━━━ Exercise inputs ━━━

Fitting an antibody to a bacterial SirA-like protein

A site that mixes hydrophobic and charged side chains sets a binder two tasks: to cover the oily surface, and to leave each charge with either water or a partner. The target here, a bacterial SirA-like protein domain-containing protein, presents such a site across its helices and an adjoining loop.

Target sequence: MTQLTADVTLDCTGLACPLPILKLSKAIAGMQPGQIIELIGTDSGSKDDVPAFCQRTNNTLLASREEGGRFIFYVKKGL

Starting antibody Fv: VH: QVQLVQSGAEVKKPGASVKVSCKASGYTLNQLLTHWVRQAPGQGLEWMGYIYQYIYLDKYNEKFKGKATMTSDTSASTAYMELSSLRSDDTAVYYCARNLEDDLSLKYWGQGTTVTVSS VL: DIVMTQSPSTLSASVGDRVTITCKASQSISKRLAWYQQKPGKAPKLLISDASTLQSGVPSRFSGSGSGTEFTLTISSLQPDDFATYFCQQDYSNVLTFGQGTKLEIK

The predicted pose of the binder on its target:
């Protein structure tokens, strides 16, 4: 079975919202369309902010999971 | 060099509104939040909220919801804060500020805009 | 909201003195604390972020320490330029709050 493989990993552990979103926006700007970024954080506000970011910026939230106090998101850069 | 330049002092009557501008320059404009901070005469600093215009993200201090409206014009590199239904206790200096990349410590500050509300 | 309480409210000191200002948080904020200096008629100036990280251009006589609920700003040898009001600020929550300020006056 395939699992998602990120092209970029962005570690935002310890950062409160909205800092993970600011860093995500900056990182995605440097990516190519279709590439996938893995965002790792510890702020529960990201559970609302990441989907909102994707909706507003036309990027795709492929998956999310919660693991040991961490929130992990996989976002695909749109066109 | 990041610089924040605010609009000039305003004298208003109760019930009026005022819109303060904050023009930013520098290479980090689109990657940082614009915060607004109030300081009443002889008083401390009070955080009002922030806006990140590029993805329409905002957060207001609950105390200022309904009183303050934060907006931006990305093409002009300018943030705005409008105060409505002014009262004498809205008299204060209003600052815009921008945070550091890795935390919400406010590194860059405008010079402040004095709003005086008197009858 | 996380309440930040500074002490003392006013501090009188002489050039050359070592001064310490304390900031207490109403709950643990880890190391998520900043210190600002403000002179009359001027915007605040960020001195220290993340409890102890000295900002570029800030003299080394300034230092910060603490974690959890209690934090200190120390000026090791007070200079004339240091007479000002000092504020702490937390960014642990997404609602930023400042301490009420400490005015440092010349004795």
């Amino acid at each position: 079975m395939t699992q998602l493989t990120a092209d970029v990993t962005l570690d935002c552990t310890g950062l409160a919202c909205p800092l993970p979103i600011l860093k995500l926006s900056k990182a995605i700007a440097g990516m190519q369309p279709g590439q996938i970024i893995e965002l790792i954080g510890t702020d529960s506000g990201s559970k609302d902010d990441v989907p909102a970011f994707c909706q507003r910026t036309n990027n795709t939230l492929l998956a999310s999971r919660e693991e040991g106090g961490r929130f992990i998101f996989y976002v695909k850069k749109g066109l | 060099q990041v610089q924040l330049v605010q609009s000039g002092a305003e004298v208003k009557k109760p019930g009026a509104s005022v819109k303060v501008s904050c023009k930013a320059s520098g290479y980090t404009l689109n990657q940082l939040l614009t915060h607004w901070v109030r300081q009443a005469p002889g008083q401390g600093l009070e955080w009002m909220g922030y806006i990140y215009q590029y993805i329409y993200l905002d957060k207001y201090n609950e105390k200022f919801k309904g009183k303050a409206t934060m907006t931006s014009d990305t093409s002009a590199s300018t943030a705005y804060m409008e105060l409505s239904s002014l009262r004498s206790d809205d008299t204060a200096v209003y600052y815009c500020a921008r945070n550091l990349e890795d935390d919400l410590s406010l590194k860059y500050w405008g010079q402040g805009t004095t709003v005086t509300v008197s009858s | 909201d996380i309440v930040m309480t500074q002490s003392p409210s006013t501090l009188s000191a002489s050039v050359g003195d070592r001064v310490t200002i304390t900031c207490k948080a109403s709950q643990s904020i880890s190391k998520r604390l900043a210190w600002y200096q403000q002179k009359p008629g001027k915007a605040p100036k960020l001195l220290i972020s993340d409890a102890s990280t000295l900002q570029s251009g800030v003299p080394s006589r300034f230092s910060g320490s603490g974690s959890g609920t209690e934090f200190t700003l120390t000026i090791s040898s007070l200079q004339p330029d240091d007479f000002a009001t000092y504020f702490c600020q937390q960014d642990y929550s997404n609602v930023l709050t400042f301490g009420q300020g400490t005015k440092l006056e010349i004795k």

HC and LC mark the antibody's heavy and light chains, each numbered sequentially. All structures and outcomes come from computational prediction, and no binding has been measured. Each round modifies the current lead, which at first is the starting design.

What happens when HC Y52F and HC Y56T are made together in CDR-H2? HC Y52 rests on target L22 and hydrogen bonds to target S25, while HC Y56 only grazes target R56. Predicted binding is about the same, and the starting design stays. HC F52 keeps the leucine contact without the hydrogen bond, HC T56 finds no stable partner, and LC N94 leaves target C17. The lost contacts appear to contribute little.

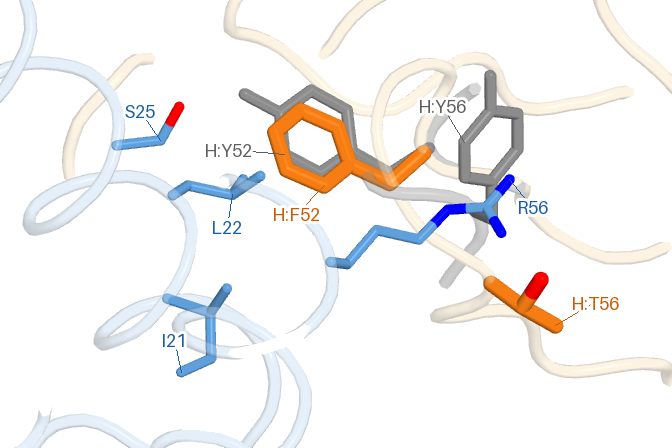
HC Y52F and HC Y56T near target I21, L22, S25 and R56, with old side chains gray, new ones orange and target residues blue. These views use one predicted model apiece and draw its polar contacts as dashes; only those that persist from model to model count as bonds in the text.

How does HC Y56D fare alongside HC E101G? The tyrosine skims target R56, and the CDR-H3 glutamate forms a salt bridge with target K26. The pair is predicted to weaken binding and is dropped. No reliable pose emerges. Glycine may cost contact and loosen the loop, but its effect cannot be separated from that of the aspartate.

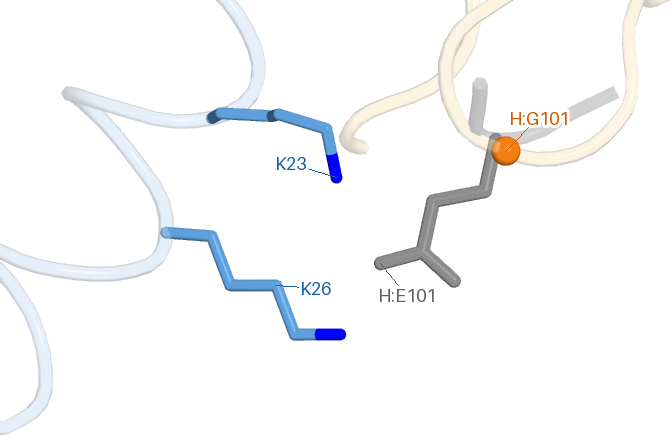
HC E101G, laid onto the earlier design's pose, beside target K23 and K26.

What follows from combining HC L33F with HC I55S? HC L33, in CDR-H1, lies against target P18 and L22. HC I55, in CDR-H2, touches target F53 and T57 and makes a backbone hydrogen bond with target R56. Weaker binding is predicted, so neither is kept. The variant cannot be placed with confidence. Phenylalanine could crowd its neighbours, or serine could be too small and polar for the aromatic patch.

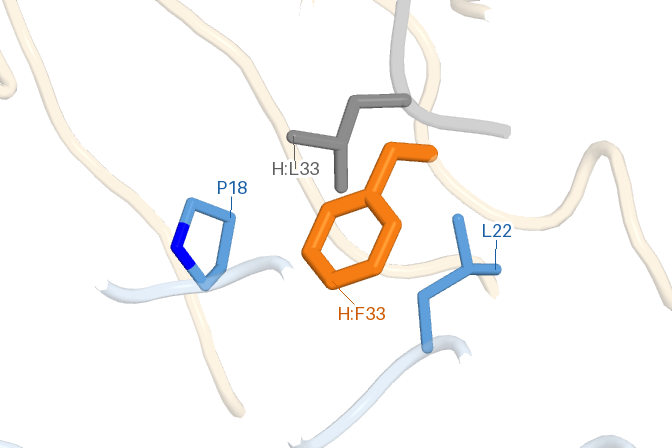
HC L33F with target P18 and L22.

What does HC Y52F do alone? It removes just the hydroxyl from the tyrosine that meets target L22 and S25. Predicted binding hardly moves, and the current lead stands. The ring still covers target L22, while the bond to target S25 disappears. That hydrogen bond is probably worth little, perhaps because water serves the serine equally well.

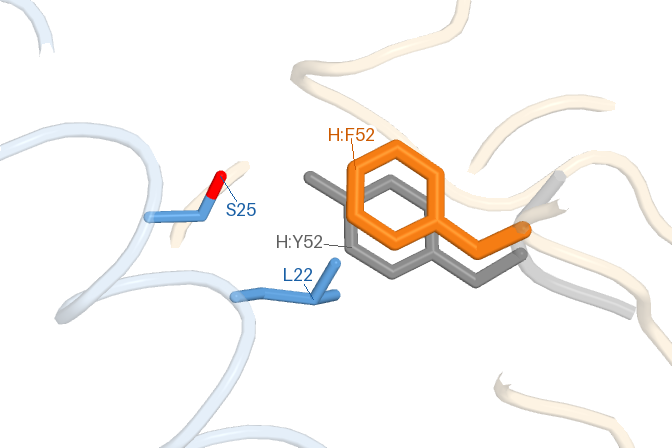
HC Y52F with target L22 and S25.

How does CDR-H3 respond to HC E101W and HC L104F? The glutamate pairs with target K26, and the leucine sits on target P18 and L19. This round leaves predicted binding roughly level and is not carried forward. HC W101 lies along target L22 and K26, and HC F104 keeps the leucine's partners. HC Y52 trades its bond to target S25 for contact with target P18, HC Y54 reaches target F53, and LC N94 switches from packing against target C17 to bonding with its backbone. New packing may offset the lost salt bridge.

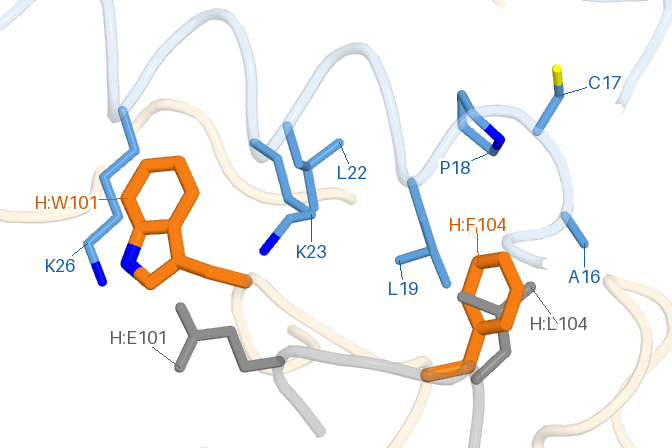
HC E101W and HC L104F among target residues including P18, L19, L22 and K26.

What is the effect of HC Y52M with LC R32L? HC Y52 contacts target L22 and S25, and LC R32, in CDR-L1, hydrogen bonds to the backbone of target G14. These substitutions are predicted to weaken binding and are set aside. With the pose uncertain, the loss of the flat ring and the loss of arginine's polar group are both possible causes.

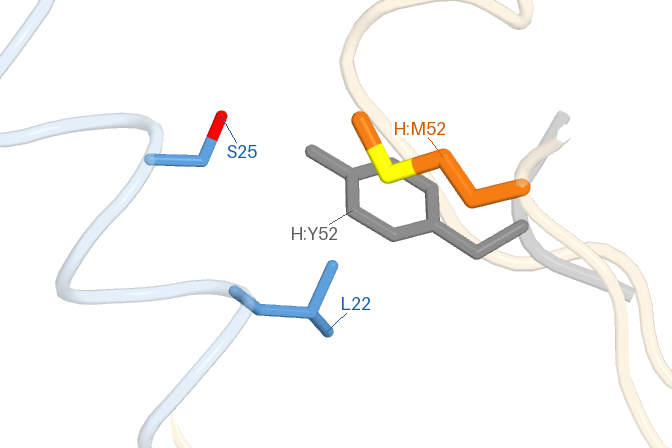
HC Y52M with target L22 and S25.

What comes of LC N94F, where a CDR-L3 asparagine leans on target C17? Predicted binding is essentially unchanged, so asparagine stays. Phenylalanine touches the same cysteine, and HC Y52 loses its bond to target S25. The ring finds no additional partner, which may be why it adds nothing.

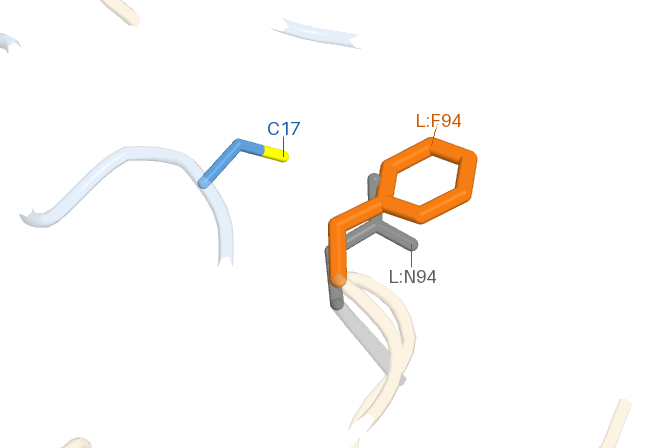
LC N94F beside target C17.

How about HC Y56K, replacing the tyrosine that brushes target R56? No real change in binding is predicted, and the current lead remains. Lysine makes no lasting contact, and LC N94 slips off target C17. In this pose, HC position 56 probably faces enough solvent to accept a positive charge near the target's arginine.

━━━

Problem to work on: Scan the lines above for the word "serine". Return each one that has it.

Solution for this task:
What follows from combining HC L33F with HC I55S? HC L33, in CDR-H1, lies against target P18 and L22. HC I55, in CDR-H2, touches target F53 and T57 and makes a backbone hydrogen bond with target R56. Weaker binding is predicted, so neither is kept. The variant cannot be placed with confidence. Phenylalanine could crowd its neighbours, or serine could be too small and polar for the aromatic patch.
What does HC Y52F do alone? It removes just the hydroxyl from the tyrosine that meets target L22 and S25. Predicted binding hardly moves, and the current lead stands. The ring still covers target L22, while the bond to target S25 disappears. That hydrogen bond is probably worth little, perhaps because water serves the serine equally well.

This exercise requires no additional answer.